FDA Response: On Dec. 11, 2006, the FDA submitted an 83 page proposal to amend regulations that presently control how patients can access drugs that are still undergoing the clinical trials needed for FDA approval. I suspect that the timing of this proposal was prompted by political pressures brought by the Abigail Alliance in its lawsuit against the FDA. In this lawsuit, the court ruled that patients who have serious illness and no other available treatment have a constitutional right to access drugs that have passed first safety and efficacy testing.

Though this court decision is being appealed, the FDA is responding to the compelling arguments and political pressures brought by patients with serious disease who desire early access to drugs still in development.
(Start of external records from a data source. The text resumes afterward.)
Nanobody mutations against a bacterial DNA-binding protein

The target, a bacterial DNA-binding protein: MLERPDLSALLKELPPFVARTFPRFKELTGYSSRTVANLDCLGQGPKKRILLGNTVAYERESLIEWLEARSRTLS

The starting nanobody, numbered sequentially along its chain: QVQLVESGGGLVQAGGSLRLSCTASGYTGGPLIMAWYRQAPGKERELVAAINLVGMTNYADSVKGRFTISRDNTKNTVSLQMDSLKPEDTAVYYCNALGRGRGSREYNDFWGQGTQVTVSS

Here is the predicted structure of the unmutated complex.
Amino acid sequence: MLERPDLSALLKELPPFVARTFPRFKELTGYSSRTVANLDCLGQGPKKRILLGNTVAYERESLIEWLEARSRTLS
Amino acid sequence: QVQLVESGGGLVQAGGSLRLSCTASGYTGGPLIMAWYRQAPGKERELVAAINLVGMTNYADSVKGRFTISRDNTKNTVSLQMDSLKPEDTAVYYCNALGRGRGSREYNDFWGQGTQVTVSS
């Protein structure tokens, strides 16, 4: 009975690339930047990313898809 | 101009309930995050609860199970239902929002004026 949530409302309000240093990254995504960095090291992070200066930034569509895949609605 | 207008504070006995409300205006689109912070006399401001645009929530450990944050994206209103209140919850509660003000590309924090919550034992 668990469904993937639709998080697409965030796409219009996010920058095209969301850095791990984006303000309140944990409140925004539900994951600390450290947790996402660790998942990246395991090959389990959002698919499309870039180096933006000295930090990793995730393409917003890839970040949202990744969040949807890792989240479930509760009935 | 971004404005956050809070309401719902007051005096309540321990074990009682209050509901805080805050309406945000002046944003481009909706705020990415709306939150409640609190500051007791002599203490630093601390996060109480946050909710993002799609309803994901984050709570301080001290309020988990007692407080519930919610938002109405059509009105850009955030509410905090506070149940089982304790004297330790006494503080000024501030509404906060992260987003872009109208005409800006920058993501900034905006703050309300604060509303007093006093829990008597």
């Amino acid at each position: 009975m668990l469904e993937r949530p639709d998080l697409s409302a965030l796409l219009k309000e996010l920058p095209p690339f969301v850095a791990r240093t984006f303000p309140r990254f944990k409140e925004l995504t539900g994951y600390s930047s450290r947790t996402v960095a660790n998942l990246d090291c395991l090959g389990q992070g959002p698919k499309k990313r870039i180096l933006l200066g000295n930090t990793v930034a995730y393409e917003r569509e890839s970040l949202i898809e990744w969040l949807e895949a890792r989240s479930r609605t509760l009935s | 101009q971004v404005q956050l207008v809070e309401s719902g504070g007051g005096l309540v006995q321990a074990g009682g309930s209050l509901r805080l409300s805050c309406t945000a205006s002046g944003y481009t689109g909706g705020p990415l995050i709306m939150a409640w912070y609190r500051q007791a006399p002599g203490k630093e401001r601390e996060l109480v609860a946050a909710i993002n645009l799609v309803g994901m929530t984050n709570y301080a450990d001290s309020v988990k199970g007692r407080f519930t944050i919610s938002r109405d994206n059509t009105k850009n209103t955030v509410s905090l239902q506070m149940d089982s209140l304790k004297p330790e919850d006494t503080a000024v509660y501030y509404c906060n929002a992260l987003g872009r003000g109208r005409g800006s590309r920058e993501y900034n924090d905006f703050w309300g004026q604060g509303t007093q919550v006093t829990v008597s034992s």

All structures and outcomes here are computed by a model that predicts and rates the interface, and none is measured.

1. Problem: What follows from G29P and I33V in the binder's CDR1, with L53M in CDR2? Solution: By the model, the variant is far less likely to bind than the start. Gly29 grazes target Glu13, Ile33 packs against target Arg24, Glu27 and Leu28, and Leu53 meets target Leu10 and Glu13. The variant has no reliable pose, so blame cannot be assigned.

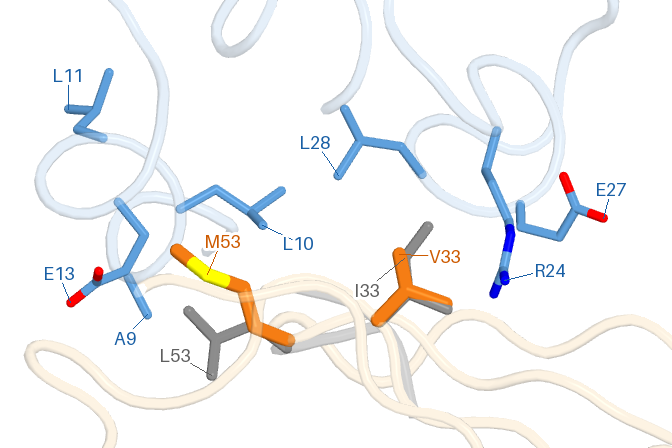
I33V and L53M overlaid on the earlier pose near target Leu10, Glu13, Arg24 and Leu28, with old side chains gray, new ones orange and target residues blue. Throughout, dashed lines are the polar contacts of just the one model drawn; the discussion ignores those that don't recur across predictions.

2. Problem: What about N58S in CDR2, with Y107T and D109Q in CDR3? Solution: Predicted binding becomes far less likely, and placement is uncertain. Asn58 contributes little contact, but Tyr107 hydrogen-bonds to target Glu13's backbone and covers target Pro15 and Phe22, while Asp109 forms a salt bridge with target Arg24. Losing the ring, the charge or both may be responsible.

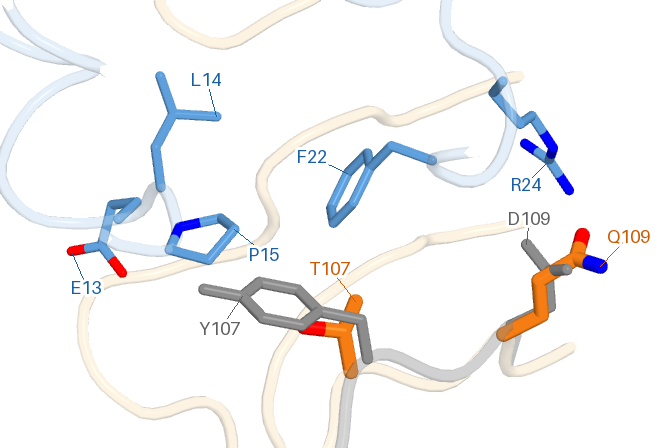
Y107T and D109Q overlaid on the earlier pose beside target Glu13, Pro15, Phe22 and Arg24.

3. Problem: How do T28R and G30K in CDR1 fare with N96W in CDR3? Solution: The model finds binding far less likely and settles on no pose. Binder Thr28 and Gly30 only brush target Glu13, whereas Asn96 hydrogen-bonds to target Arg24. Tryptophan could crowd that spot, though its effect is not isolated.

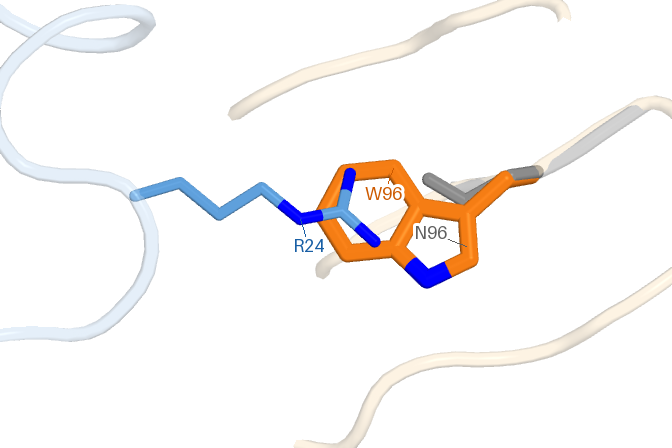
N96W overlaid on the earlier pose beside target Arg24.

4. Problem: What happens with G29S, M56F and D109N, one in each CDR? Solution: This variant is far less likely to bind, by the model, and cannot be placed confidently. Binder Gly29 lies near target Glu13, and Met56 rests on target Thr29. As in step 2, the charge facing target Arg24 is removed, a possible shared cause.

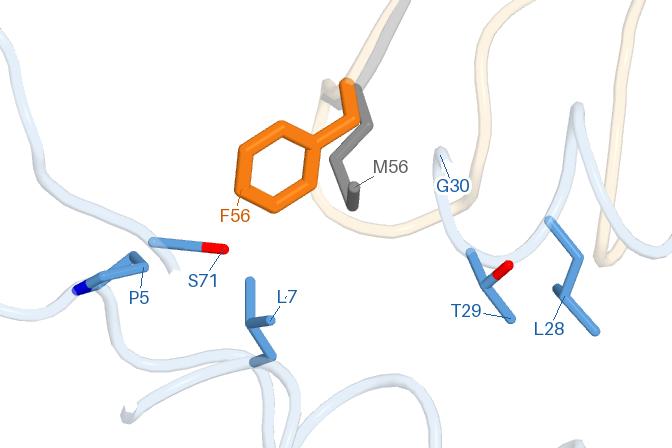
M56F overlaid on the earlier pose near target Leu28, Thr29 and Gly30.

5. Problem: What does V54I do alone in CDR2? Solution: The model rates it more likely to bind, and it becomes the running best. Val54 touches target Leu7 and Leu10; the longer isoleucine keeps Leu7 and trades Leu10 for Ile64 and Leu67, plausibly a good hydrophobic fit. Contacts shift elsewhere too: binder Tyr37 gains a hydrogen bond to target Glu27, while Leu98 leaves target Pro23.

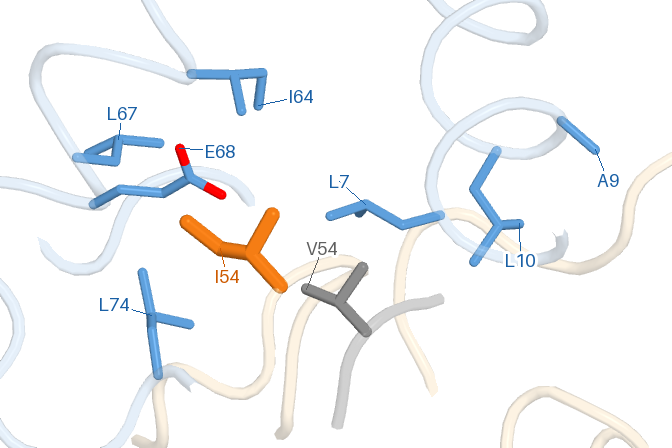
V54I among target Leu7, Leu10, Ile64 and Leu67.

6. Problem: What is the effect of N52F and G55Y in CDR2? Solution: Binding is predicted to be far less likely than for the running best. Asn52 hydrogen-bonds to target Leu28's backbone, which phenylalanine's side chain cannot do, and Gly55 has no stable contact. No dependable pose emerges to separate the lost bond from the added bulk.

The Proposal: The amended regulations simplify the process for applying for early access which now is so convoluted and time consuming that it acts as a roadblock to all but a few patients and doctors. A key change is that individual doctors can request drugs for patients using a procedure (Treatment IND) set in place by the sponsoring pharmaceutical company. Previously each doctor was required to complete a separate Treatment IND procedure which effectively blocked access except by doctors and patients at academic centers.

The FDA also proposed working more closely with the pharmaceutical industry by encouraging companies to provide a drug access program when there is patient interest and request: "When FDA receives a significant number of similar requests for individual patient expanded access, the agency may ask the sponsor to submit an IND or protocol for the use." They further defined this number as 10 or more requests for the same drug within a 6 month period. In effect, this is a mechanism for patient groups (like HDDW) to petition the FDA and drug companies for specific drugs.

The FDA also proposed to better inform appropriate persons and health groups about the availability of industry sponsored access programs, but they have not defined how this will be accomplished.
History of FDA Access Programs in Neurodegenerative Disease

Though the majority of past programs have been for AIDS and cancer patients, the FDA has been willing to grant early access for various neurodegenerative diseases. L-dopa was granted conditional FDA approval for Parkinson's in the late 1960's. This kind of approval allowed not only for early access, it also allowed marketing of L-dopa prior to completion of phase 3 trials. Tacrine, the first anti-cholinesterase inhibitor for Alzheimer's, was approved for early access prior to FDA approval in 1993; more than 7,000 patients received tacrine under this program. There have also been smaller programs for amyotrophic lateral sclerosis and multiple sclerosis.

Next Steps: The FDA's proposal is definitely a step in the right direction, but it will only be useful if pharmaceutical companies are brought on board to allow access to their drugs. The FDA must provide incentives to industry sponsors for support of early access programs, because industry support and sponsorship is the initial step. If the FDA is really serious about these programs in more than a token way, they must step up to the bar, and offer real incentives to companies who run early access programs.